_Prompt_
In the records below, the lines from the one with "VH Y50→R beside" through the last are to be printed exactly, and nothing else.

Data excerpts

****************

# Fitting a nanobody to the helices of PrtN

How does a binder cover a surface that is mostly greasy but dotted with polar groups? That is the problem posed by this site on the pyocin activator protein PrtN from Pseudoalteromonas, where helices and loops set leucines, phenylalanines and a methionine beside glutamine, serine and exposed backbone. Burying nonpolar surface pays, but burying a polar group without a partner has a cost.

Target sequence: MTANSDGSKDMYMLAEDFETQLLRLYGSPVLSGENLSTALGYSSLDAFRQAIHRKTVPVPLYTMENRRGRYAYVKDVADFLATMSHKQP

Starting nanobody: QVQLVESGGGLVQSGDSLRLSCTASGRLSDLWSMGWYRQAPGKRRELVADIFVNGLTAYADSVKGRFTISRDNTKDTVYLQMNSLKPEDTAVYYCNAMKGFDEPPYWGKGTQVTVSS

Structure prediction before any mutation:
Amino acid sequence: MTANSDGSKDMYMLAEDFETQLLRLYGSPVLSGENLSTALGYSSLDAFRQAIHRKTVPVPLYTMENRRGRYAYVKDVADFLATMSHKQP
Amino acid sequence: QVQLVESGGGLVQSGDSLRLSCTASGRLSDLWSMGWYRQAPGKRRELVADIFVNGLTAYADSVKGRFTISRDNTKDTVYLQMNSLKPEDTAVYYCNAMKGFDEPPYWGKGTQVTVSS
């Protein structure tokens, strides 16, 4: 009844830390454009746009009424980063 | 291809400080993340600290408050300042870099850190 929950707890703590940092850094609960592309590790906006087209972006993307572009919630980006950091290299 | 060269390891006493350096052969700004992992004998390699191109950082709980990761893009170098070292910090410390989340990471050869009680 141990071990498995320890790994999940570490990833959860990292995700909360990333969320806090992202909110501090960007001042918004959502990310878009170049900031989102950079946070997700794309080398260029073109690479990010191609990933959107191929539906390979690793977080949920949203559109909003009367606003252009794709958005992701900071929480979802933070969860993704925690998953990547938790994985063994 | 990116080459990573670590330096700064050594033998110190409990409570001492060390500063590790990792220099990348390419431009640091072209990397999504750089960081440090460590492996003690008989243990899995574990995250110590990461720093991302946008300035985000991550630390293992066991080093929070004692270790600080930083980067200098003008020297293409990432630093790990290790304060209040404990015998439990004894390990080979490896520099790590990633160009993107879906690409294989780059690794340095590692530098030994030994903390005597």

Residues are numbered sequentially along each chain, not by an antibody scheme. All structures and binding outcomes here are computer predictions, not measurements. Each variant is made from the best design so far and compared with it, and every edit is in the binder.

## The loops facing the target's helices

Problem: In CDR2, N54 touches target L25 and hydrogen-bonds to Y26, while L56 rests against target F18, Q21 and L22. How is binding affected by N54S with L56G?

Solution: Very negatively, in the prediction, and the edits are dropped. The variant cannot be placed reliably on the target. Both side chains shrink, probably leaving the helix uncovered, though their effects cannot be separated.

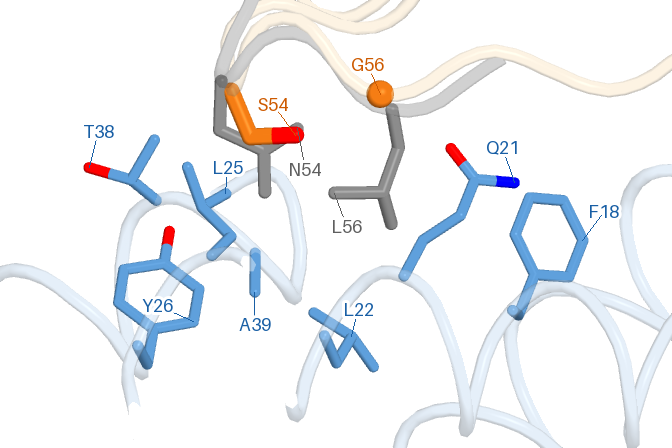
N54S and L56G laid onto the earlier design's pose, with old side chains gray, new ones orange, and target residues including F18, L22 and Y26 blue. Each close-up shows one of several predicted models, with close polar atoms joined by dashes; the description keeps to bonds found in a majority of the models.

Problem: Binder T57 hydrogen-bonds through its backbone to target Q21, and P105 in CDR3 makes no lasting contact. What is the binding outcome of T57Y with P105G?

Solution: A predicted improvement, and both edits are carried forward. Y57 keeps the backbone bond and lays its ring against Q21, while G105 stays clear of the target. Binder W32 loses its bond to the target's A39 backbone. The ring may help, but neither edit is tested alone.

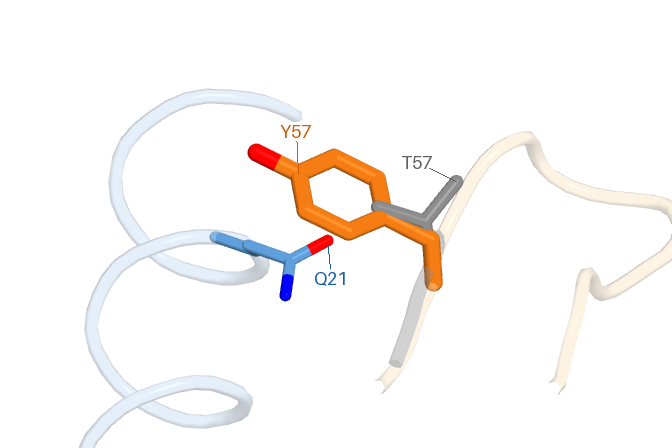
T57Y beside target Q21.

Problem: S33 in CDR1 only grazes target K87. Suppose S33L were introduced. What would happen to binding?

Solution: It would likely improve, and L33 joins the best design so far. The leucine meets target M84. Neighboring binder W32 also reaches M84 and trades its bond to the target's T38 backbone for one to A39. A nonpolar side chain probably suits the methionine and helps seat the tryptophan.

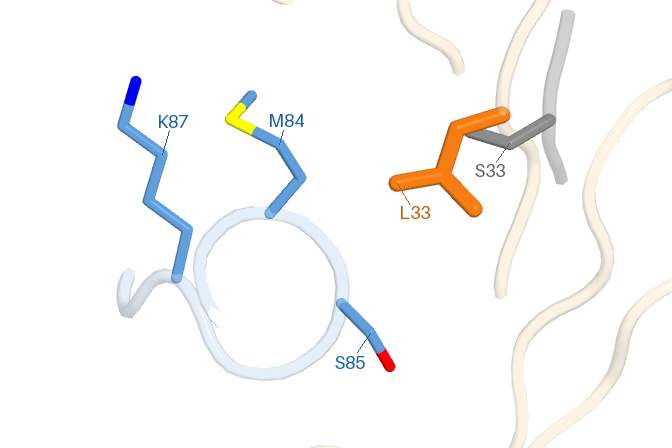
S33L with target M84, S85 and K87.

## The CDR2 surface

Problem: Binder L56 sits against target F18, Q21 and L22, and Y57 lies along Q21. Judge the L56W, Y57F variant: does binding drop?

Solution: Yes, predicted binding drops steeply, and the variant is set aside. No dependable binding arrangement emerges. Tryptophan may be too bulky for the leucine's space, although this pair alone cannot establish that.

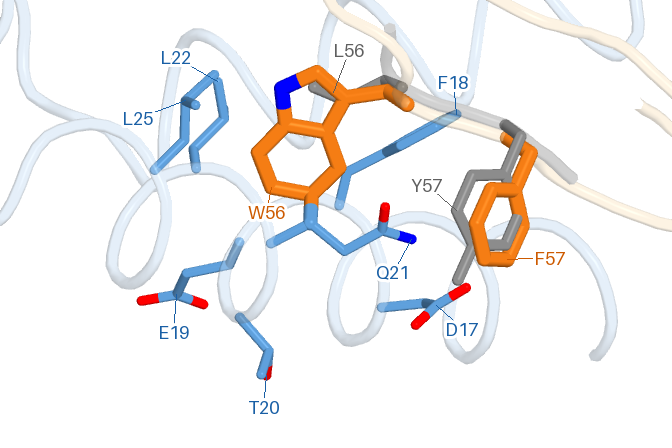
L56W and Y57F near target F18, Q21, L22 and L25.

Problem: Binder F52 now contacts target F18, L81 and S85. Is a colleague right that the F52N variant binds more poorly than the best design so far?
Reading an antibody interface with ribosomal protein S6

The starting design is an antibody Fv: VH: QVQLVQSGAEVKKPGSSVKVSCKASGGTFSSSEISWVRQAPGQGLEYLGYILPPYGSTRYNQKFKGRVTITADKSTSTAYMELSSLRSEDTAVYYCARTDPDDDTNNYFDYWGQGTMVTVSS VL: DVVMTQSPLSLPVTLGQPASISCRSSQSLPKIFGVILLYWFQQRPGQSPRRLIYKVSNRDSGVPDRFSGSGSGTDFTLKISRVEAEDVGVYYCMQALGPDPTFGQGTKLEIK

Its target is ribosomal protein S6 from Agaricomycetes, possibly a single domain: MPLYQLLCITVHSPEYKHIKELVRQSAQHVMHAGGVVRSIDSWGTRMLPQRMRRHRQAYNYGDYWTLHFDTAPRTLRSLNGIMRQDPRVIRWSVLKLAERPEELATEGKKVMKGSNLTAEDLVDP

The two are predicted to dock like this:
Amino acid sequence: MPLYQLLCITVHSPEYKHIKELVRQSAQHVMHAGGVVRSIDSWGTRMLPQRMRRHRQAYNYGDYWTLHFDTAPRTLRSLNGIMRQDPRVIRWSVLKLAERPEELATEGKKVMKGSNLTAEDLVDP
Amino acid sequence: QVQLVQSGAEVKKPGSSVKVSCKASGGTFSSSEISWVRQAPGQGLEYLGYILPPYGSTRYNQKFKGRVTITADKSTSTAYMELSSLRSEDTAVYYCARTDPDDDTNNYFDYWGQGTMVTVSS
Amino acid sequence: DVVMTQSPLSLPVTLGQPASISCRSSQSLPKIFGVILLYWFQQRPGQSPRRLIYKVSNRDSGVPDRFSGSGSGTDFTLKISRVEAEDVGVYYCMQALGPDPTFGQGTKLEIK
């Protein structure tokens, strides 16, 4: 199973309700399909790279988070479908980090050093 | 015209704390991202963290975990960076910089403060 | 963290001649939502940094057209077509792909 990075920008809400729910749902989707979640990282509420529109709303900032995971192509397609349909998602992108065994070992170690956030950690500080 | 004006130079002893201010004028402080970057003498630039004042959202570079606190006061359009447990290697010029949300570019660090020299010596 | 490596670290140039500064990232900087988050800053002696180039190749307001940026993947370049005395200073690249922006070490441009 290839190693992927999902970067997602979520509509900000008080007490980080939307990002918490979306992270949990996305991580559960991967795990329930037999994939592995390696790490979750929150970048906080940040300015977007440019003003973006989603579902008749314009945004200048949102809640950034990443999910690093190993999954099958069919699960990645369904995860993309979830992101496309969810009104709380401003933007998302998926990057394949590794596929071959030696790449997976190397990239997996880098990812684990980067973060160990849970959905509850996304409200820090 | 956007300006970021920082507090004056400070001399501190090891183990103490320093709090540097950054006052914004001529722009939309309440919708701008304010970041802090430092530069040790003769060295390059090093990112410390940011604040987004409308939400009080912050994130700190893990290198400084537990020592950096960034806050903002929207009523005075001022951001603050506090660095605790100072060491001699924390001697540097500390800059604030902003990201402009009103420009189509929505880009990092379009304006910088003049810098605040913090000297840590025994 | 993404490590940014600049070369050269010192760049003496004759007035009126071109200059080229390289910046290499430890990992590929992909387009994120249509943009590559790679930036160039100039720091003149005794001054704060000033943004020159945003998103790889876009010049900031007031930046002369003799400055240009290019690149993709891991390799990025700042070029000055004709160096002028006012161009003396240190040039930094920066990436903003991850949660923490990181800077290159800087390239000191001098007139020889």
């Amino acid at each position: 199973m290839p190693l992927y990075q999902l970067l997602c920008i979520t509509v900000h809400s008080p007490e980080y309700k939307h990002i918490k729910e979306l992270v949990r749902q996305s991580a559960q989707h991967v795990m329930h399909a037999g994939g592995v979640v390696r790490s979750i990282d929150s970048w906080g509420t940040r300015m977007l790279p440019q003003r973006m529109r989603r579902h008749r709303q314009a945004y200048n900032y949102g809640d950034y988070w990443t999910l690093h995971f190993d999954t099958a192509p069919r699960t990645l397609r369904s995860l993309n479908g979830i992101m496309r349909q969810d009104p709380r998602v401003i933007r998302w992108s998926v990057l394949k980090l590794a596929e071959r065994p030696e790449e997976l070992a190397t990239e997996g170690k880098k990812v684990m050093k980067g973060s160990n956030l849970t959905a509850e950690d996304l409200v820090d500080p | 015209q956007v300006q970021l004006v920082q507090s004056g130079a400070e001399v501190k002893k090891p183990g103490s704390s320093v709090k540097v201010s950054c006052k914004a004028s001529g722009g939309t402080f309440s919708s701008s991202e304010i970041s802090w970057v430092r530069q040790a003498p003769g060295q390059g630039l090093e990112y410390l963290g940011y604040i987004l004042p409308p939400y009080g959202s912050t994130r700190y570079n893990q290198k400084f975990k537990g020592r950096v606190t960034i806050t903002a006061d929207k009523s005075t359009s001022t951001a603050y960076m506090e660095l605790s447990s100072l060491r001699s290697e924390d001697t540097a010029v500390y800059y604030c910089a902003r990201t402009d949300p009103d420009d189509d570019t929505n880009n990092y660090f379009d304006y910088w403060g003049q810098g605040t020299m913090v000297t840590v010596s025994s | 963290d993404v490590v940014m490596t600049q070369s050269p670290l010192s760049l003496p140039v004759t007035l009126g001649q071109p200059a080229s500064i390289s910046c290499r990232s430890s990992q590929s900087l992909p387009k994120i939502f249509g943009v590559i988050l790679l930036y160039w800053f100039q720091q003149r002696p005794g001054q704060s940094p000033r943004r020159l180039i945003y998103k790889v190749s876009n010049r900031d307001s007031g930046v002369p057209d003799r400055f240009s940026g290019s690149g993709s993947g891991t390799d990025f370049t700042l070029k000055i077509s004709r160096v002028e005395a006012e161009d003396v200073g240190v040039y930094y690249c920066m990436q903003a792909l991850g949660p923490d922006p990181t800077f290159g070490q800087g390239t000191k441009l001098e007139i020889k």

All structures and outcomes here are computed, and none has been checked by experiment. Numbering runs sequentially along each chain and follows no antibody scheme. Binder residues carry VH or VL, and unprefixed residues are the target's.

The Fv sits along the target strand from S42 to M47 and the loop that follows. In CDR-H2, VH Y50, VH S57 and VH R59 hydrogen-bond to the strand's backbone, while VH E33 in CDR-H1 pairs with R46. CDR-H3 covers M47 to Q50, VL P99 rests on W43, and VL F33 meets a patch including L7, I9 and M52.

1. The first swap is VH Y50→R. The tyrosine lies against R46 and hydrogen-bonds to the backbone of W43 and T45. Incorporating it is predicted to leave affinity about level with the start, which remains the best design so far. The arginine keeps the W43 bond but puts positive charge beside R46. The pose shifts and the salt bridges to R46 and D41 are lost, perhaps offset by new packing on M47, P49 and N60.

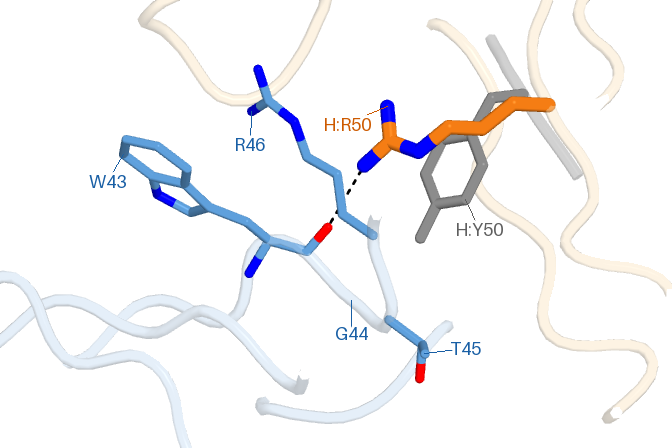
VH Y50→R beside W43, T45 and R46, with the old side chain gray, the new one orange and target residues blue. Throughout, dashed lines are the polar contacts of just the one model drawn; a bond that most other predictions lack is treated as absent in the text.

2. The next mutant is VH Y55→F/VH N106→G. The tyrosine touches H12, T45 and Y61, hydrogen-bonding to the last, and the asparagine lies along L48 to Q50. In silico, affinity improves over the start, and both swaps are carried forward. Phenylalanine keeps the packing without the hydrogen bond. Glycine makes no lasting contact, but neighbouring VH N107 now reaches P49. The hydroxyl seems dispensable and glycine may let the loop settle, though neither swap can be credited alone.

****************

_Written solution_
VH Y50→R beside W43, T45 and R46, with the old side chain gray, the new one orange and target residues blue. Throughout, dashed lines are the polar contacts of just the one model drawn; a bond that most other predictions lack is treated as absent in the text.

2. The next mutant is VH Y55→F/VH N106→G. The tyrosine touches H12, T45 and Y61, hydrogen-bonding to the last, and the asparagine lies along L48 to Q50. In silico, affinity improves over the start, and both swaps are carried forward. Phenylalanine keeps the packing without the hydrogen bond. Glycine makes no lasting contact, but neighbouring VH N107 now reaches P49. The hydroxyl seems dispensable and glycine may let the loop settle, though neither swap can be credited alone.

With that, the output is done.